Un contadino, armato di una lunga pertica, spingeva le sue oche verso la città per venderle.
Per dir la verità, egli non era troppo garbato col suo branco d'oche, ma si affrettava, perché era giorno di mercato e si riprometteva un buon guadagno. (E quando c'è l'interesse di mezzo, non solo le oche, ma anche gli uomini ne soffrono).
Io non accuso il contadino per questo, ma evidentemente le oche la pensavano diversamente e incontrato un passante, si lagnarono con lui:
- Dove si possono incontrare oche più infelici di noi?

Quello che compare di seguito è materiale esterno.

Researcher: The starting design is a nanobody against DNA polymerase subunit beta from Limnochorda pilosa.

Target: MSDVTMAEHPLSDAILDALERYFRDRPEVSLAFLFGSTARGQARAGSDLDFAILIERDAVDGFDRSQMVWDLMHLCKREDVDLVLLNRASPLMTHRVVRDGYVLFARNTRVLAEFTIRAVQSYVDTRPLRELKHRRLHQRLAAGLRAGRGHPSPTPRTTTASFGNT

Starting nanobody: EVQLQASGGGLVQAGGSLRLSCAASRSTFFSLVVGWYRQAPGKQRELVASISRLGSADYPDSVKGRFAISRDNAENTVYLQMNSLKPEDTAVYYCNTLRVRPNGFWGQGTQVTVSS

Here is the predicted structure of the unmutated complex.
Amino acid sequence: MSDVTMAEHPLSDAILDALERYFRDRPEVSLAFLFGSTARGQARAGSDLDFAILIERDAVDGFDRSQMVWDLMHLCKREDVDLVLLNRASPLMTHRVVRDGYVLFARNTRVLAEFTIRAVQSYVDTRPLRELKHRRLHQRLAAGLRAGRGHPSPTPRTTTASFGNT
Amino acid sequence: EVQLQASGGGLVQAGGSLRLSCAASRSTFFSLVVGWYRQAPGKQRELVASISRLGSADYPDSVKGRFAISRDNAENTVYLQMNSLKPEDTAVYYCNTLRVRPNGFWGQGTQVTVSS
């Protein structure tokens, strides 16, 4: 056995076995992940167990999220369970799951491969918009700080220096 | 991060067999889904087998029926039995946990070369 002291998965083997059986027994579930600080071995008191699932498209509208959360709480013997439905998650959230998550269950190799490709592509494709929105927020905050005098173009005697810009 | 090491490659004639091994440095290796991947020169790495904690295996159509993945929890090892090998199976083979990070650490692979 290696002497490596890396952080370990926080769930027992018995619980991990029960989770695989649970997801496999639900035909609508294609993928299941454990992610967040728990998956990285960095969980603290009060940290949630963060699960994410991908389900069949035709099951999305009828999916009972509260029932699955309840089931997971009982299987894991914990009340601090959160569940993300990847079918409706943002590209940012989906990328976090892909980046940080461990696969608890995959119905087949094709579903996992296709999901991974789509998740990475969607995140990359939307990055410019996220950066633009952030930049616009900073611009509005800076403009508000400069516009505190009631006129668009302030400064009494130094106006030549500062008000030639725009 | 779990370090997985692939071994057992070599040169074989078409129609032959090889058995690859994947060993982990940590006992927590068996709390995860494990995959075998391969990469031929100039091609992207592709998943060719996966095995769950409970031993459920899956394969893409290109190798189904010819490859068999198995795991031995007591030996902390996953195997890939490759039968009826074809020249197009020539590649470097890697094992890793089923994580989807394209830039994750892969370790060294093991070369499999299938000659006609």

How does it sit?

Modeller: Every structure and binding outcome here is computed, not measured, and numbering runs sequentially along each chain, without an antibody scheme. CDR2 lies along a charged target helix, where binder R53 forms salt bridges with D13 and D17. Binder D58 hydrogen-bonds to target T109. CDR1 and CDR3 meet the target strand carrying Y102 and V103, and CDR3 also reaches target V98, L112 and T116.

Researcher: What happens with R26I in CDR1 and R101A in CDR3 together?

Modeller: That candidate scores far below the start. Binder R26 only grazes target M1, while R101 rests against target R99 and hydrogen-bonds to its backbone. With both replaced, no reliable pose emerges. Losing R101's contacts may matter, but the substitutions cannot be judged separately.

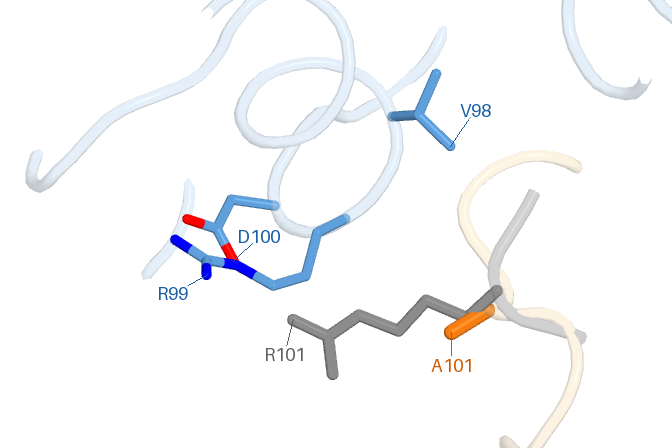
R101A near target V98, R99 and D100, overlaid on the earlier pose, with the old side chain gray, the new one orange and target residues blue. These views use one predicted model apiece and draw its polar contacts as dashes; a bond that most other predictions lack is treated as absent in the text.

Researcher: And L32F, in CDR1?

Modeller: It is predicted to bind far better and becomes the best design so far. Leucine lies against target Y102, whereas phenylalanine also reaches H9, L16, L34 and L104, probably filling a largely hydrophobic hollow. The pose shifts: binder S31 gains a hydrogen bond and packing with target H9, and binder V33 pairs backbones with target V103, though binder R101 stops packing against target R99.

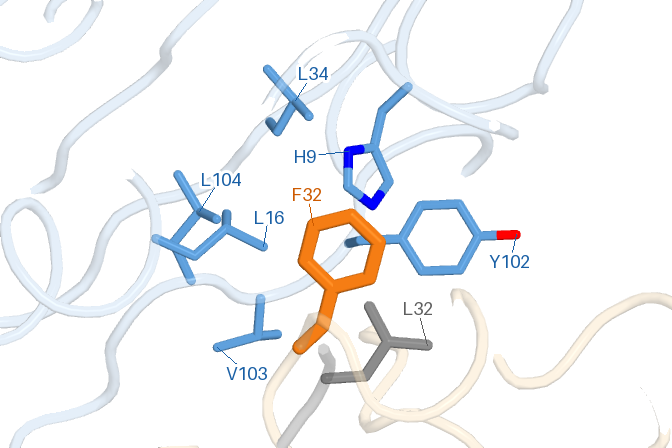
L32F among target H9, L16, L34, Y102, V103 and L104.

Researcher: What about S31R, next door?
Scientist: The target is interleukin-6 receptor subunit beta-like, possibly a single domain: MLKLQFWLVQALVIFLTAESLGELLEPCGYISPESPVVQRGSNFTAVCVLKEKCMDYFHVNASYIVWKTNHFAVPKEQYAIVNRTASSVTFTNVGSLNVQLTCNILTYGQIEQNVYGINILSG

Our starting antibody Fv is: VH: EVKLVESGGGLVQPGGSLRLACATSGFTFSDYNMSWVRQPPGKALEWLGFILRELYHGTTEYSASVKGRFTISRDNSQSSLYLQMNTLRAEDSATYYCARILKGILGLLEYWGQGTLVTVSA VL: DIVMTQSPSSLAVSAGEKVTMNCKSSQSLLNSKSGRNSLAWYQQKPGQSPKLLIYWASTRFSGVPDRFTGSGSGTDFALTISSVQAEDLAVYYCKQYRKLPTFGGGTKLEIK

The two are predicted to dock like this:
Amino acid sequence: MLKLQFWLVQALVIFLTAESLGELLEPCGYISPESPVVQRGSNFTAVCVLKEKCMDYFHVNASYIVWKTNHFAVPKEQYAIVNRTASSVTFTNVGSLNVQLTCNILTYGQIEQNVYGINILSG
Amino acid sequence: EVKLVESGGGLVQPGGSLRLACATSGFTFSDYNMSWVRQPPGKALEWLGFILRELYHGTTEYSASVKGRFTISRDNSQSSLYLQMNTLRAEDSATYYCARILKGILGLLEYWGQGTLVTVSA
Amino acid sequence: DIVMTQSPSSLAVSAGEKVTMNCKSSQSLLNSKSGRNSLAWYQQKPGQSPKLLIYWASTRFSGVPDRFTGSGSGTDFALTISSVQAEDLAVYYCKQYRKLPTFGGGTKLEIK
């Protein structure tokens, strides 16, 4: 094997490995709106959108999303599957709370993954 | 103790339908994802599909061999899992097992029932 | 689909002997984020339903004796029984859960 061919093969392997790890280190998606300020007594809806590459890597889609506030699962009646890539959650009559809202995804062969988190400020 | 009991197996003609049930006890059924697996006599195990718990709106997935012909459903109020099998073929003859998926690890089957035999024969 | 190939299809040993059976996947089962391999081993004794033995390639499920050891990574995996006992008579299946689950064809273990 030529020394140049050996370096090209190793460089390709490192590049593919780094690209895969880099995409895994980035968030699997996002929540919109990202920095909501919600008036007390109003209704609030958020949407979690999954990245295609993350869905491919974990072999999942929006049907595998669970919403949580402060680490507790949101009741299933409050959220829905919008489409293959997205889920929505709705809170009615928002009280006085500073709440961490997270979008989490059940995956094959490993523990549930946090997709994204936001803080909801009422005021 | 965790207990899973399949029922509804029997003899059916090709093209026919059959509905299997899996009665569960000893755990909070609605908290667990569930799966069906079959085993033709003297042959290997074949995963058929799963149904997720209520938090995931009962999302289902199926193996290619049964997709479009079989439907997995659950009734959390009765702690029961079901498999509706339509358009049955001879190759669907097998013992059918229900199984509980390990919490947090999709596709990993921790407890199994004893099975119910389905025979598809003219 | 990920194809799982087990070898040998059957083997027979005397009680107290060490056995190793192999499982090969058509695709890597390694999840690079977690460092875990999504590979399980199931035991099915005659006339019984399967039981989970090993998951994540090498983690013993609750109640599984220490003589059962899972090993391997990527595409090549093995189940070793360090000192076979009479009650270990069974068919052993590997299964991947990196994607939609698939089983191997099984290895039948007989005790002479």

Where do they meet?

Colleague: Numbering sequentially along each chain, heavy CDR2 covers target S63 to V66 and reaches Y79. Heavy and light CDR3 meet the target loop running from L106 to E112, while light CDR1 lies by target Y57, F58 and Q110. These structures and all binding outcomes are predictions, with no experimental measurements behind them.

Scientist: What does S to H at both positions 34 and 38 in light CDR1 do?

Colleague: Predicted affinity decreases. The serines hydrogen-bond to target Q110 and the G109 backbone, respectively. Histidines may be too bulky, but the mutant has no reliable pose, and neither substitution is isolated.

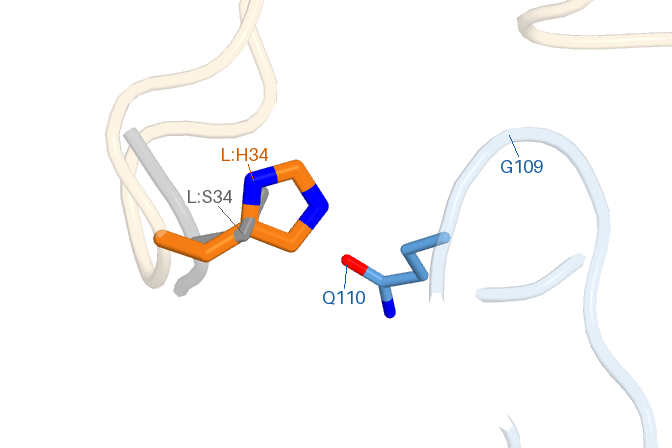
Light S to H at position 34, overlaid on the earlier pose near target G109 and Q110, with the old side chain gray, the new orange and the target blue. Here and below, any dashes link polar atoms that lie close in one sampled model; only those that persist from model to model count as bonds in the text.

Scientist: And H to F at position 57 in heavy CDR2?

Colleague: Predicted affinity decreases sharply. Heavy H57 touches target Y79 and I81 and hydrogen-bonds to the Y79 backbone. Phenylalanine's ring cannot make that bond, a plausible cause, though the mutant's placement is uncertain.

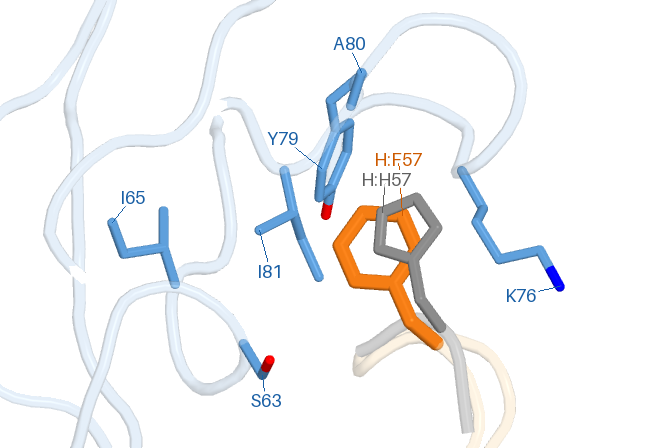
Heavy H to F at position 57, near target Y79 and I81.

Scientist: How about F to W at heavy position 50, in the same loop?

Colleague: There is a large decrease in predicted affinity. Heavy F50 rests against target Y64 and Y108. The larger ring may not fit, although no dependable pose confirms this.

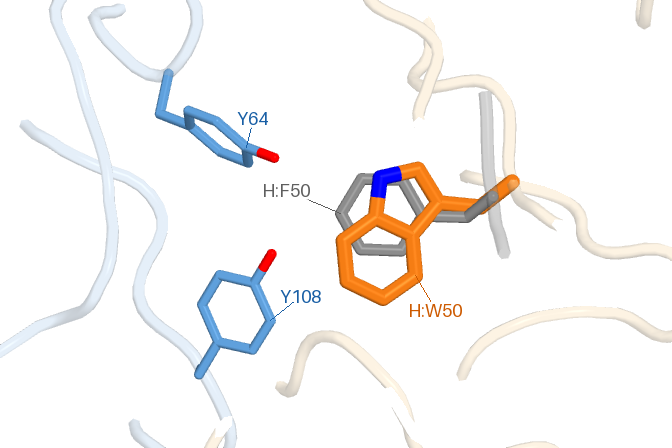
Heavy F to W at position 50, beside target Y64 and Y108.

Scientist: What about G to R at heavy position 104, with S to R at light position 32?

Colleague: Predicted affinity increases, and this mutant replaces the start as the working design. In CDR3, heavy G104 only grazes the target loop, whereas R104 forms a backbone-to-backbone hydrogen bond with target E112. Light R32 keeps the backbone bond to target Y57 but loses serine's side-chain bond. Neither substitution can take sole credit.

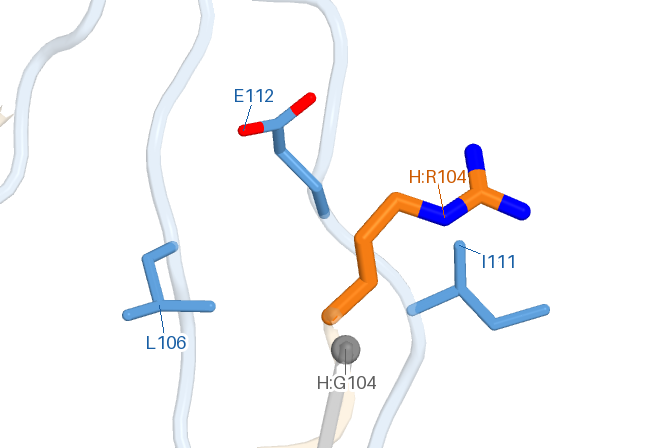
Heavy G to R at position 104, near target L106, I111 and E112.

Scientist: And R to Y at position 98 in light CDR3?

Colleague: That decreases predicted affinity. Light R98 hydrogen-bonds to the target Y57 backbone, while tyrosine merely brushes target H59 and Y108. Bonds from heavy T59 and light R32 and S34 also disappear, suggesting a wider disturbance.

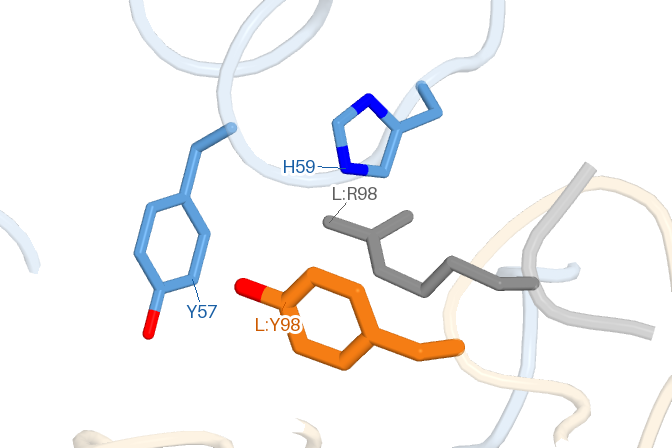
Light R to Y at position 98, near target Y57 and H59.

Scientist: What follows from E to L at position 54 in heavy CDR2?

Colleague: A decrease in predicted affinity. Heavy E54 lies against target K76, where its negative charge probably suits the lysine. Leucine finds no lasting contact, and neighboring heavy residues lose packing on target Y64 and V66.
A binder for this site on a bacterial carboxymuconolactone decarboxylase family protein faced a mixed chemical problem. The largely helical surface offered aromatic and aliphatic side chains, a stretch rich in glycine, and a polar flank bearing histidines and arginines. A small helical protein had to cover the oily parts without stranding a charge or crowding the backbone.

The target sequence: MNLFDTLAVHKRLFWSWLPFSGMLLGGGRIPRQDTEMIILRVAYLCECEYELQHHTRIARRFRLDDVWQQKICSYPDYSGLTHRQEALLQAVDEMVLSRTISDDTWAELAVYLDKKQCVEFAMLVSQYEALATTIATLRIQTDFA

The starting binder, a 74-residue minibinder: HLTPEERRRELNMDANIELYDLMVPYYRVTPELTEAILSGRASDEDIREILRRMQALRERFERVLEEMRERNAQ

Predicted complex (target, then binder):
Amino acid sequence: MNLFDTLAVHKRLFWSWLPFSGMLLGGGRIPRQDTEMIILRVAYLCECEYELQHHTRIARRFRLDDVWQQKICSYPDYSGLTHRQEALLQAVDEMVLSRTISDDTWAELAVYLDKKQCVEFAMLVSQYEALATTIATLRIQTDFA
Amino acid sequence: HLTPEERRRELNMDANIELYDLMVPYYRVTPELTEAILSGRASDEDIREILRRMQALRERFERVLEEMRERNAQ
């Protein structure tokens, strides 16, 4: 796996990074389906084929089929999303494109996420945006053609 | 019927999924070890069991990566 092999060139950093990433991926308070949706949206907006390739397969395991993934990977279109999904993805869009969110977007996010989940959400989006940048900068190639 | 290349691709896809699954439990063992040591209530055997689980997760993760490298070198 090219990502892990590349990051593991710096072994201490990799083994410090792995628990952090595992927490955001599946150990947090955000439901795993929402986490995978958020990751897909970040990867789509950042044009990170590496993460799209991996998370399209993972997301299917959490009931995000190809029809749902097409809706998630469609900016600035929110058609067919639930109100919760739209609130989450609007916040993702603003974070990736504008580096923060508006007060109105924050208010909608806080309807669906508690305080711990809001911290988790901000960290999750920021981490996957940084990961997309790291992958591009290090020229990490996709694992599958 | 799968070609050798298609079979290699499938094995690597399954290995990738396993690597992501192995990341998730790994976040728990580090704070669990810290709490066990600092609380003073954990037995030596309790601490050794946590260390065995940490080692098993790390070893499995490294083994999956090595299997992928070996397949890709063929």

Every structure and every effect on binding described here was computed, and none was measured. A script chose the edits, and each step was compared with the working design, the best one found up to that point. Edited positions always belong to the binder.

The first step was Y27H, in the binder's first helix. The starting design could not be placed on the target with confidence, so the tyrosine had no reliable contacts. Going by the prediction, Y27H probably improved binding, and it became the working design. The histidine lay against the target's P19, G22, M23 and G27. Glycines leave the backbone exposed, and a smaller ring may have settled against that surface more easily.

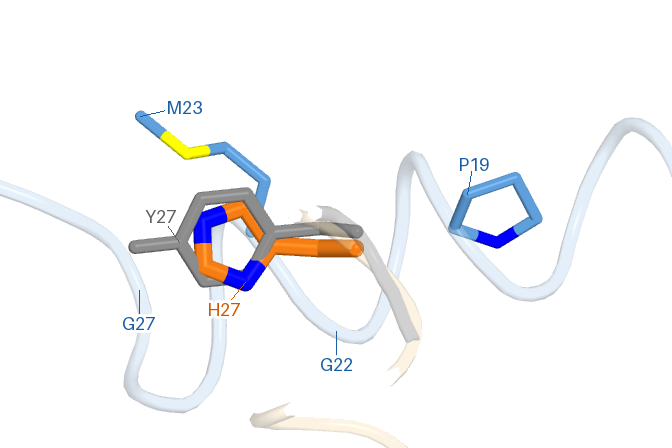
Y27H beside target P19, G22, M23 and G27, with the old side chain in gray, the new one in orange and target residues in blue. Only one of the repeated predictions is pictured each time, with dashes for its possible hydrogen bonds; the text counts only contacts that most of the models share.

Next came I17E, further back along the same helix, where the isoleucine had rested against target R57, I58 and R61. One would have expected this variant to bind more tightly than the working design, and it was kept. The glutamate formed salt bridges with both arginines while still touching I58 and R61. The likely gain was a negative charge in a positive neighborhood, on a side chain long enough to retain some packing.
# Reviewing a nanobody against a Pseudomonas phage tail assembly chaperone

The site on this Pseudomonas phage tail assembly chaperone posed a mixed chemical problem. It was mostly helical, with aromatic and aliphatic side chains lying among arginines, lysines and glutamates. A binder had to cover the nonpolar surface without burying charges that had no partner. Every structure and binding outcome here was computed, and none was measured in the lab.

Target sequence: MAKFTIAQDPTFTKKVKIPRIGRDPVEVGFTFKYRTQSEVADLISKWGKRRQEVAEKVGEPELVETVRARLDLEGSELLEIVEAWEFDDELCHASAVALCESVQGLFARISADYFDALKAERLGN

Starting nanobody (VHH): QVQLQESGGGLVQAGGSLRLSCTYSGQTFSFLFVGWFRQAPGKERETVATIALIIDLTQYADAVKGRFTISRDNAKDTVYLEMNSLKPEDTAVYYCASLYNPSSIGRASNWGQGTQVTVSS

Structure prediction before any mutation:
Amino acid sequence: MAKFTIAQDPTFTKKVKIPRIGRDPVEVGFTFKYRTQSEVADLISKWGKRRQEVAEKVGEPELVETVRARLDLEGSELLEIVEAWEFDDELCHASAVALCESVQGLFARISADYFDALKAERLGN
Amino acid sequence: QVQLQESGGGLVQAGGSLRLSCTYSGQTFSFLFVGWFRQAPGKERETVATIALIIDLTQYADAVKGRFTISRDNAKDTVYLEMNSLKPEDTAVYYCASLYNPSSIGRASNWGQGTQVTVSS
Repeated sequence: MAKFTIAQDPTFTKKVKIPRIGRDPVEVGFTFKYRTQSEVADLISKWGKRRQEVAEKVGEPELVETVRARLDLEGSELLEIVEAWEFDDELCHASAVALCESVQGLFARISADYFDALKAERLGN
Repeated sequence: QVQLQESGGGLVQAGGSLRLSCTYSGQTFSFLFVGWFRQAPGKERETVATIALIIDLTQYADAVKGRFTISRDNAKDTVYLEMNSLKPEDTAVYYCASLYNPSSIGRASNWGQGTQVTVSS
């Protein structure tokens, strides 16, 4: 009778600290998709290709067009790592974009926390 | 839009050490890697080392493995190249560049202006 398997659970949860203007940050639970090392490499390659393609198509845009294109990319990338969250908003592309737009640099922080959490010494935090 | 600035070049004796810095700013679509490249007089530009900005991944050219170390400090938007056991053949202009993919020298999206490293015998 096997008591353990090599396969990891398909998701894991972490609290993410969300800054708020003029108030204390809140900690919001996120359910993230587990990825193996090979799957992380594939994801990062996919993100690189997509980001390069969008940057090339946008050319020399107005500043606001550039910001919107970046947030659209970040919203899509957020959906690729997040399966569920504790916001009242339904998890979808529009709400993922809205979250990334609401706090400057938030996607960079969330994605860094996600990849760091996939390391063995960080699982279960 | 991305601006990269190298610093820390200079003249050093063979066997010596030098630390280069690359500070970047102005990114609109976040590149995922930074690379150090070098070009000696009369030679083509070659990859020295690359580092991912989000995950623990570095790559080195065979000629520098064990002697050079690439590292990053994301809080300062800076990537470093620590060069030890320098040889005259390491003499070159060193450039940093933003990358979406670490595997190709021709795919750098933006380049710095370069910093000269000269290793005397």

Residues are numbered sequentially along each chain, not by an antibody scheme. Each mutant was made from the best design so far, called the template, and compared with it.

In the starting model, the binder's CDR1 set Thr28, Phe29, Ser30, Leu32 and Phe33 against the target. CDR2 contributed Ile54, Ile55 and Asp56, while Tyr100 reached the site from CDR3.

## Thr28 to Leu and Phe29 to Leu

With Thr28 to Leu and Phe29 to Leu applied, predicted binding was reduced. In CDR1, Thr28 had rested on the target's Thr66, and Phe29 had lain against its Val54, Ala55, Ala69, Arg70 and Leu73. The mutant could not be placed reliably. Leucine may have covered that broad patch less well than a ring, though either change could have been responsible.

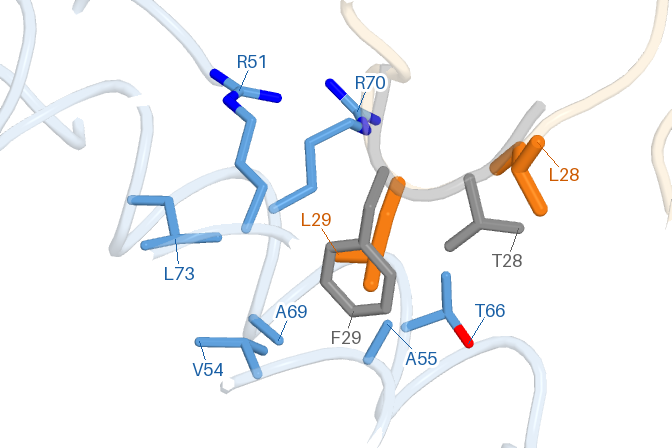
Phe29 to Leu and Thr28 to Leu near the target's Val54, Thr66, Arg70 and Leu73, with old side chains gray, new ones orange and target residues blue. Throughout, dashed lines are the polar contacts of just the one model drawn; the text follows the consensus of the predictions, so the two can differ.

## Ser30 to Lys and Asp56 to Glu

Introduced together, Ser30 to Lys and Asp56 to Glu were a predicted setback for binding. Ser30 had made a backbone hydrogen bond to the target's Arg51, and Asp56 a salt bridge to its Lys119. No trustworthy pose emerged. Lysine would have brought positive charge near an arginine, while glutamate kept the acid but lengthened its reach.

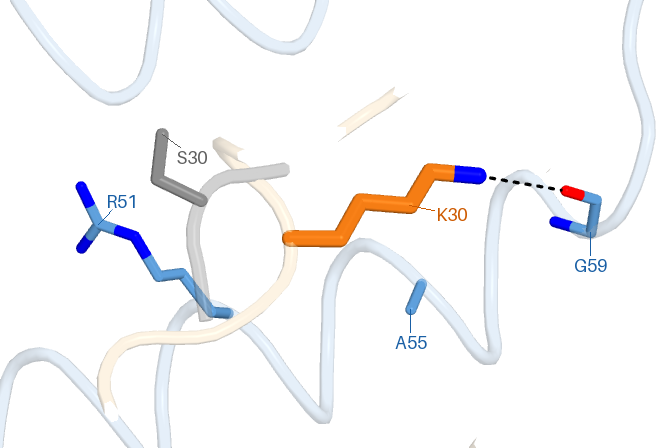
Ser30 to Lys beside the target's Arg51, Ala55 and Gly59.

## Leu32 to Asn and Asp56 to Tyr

Il contadino ci comanda a bacchetta e ci fa correre come se non fossimo nient'altro che oche, senza pensare per nulla a usare dei riguardi a noi che siamo l'illustre discendenza di quelle oche che un giorno salvarono Roma.
Là furono persino istituite delle feste in loro onore.
- E voi vorreste essere riverite per questo?
Chiese il passante.
- Certo, poiché le nostre antenate...
- Lo so, l'ho letto!...
Le interruppe il passante.
- Ma io vorrei sapere quale utile avete recato voi.
- Le nostre antenate hanno salvato Roma!
- Bene, ma voi che cosa avete fatto?
- Noi?...
Niente!
- Allora, questo è il bene vostro?
Lasciate in pace le vostre antenate: giustamente esse furono onorate.
Quanto a voi, amiche care, vedo che siete buone solo ... ad essere arrostite!
Potrei spiegare questa favola con molte osservazioni, ma è
meglio non irritare le oche!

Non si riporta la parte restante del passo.